Washington, D.C.-- "The health care bill being considered by the U.S. Senate is inadequate and too tilted toward the insurance industry," AFL-CIO President Richard Trumka said on December 17.
In recent days, as the Senate has debated health care reform, small numbers of senators have held health care hostage by threatening to block a vote. The new proposal by the Senate puts the interests of insurance companies—and senators who would rather look out for the insurance companies—ahead of real reform.
Trumka said the top priority now is to fight over the rest of the legislative process to fix the bill and make sure we can pass real health care reform.
Trumpka adds, "The labor movement has been fighting for health care for nearly 100 years and we are not about to stop fighting now, when it really matters. But for this health care bill to be worthy of the support of working men and women, substantial changes must be made. The AFL-CIO intends to fight on behalf of all working families to make those changes and win health care reform that is deserving of the name."
The absolute refusal of Republicans in the Senate to support health care reform and the hijacking of the bill by defenders of the insurance industry have brought us a Senate bill that is inadequate: It is too kind to the insurance industry.

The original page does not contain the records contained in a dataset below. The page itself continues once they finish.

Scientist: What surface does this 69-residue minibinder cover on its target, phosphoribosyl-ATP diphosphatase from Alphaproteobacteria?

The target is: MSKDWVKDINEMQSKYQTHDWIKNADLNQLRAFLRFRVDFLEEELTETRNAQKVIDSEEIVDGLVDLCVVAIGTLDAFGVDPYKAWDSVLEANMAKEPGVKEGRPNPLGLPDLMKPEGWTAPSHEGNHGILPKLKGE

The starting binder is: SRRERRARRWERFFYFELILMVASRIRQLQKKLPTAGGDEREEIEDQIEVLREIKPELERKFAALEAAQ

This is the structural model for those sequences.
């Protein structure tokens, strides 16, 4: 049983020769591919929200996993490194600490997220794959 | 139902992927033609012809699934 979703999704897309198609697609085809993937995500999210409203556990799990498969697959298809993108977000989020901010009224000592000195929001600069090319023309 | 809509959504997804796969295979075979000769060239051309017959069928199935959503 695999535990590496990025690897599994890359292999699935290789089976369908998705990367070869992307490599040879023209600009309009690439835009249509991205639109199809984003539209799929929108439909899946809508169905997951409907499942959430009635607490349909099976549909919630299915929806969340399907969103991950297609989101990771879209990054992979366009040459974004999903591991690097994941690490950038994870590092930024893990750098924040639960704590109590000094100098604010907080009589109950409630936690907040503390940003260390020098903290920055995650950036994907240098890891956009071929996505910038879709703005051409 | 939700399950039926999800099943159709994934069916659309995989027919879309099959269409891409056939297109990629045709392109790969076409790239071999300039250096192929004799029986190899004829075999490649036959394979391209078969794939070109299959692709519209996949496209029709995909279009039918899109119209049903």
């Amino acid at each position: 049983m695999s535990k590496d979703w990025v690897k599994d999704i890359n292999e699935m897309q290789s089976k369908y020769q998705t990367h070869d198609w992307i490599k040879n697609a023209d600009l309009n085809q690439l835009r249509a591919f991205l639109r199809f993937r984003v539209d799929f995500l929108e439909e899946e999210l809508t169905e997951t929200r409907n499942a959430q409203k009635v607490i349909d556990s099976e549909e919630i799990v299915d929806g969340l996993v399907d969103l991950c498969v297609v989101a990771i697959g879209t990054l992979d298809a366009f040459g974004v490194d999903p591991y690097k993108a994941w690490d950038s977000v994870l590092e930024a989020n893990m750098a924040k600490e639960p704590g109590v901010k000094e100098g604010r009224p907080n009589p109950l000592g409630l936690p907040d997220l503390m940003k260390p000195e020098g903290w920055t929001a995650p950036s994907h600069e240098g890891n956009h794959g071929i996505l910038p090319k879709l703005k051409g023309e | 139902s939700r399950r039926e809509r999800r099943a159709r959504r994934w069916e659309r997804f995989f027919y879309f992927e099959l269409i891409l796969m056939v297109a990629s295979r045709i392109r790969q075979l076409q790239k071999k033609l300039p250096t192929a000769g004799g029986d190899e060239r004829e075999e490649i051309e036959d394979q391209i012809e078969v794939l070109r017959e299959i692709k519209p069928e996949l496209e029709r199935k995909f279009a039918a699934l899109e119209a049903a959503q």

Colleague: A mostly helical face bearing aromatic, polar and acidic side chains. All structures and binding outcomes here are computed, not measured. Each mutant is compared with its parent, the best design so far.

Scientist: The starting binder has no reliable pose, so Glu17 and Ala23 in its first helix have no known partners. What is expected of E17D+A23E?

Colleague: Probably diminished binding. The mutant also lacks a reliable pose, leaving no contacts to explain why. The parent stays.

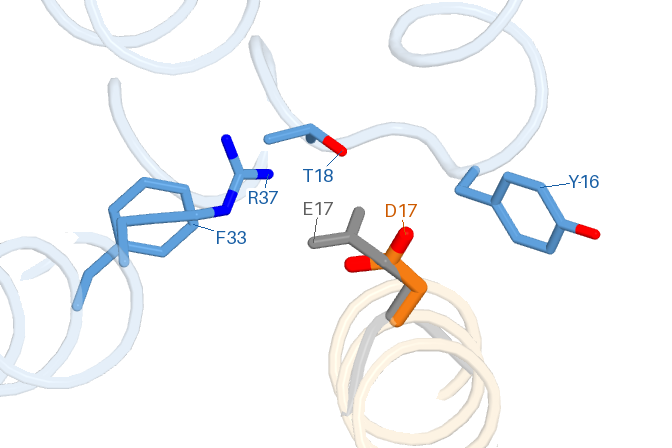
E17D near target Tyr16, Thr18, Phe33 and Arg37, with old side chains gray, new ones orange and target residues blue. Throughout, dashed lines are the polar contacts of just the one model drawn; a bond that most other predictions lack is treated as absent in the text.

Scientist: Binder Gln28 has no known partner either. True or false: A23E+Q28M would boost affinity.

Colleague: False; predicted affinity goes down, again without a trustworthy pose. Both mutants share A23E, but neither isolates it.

Genuine health care reform must bring down health costs, hold insurance companies accountable, assure that Americans can get the health care they need and be financed fairly.
While the Senate’s bill makes a lot of important and necessary changes to our health care system, it falls short in three key areas:
•It lacks a public health insurance option, to offer real competition to insurance companies to bring down costs.

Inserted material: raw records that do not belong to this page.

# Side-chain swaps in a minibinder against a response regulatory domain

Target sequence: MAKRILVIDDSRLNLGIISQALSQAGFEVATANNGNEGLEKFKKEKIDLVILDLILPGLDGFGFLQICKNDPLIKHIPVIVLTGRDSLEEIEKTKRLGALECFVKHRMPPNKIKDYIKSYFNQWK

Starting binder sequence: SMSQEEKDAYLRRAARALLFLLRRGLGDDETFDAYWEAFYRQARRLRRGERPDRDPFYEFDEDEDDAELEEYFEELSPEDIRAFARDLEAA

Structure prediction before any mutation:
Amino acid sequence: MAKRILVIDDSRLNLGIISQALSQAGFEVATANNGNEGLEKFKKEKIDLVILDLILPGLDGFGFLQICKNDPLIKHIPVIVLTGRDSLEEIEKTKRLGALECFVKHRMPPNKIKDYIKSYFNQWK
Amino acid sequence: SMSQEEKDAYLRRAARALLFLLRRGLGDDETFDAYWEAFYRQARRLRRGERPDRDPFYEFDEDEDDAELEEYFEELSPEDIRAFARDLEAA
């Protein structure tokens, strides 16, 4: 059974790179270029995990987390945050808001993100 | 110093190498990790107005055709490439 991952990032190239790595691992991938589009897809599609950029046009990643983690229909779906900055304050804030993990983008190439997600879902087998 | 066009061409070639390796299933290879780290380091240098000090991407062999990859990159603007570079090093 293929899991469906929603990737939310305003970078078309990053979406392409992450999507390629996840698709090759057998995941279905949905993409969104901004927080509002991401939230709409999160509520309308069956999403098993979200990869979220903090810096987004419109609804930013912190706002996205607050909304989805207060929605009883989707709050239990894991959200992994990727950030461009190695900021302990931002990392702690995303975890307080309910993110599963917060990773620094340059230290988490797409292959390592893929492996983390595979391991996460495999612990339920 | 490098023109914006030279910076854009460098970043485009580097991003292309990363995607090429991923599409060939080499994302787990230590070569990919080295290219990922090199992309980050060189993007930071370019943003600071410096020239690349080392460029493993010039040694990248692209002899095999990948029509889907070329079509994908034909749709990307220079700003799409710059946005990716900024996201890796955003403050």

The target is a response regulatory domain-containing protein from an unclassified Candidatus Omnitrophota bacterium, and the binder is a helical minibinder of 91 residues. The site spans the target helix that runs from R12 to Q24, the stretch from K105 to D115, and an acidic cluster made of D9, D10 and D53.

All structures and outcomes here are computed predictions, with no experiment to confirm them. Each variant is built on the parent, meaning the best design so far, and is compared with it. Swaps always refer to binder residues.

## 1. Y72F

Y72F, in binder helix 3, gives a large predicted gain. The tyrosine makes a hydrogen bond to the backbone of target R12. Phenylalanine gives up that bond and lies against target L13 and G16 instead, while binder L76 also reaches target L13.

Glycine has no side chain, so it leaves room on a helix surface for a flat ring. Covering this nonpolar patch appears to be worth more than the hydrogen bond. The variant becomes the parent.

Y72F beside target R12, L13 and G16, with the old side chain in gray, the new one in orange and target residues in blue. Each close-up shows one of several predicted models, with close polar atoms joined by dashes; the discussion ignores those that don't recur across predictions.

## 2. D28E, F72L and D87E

•It fails to make sure employers take responsibility and pay their fair share.
•It’s funded through a new tax on working families’ health care benefits.
It doesn’t have to be this way. The bill passed by the U.S. House is far better than the Senate’s bill on these and other measures. The House bill finances health care through a small tax on the very wealthiest of earners—those who reaped vast benefits from the Bush tax cuts—and it includes a public health insurance plan and real responsibility for employers. Trumka says:
The House bill is the model for genuine health care reform. Working people cannot accept anything less than real reform.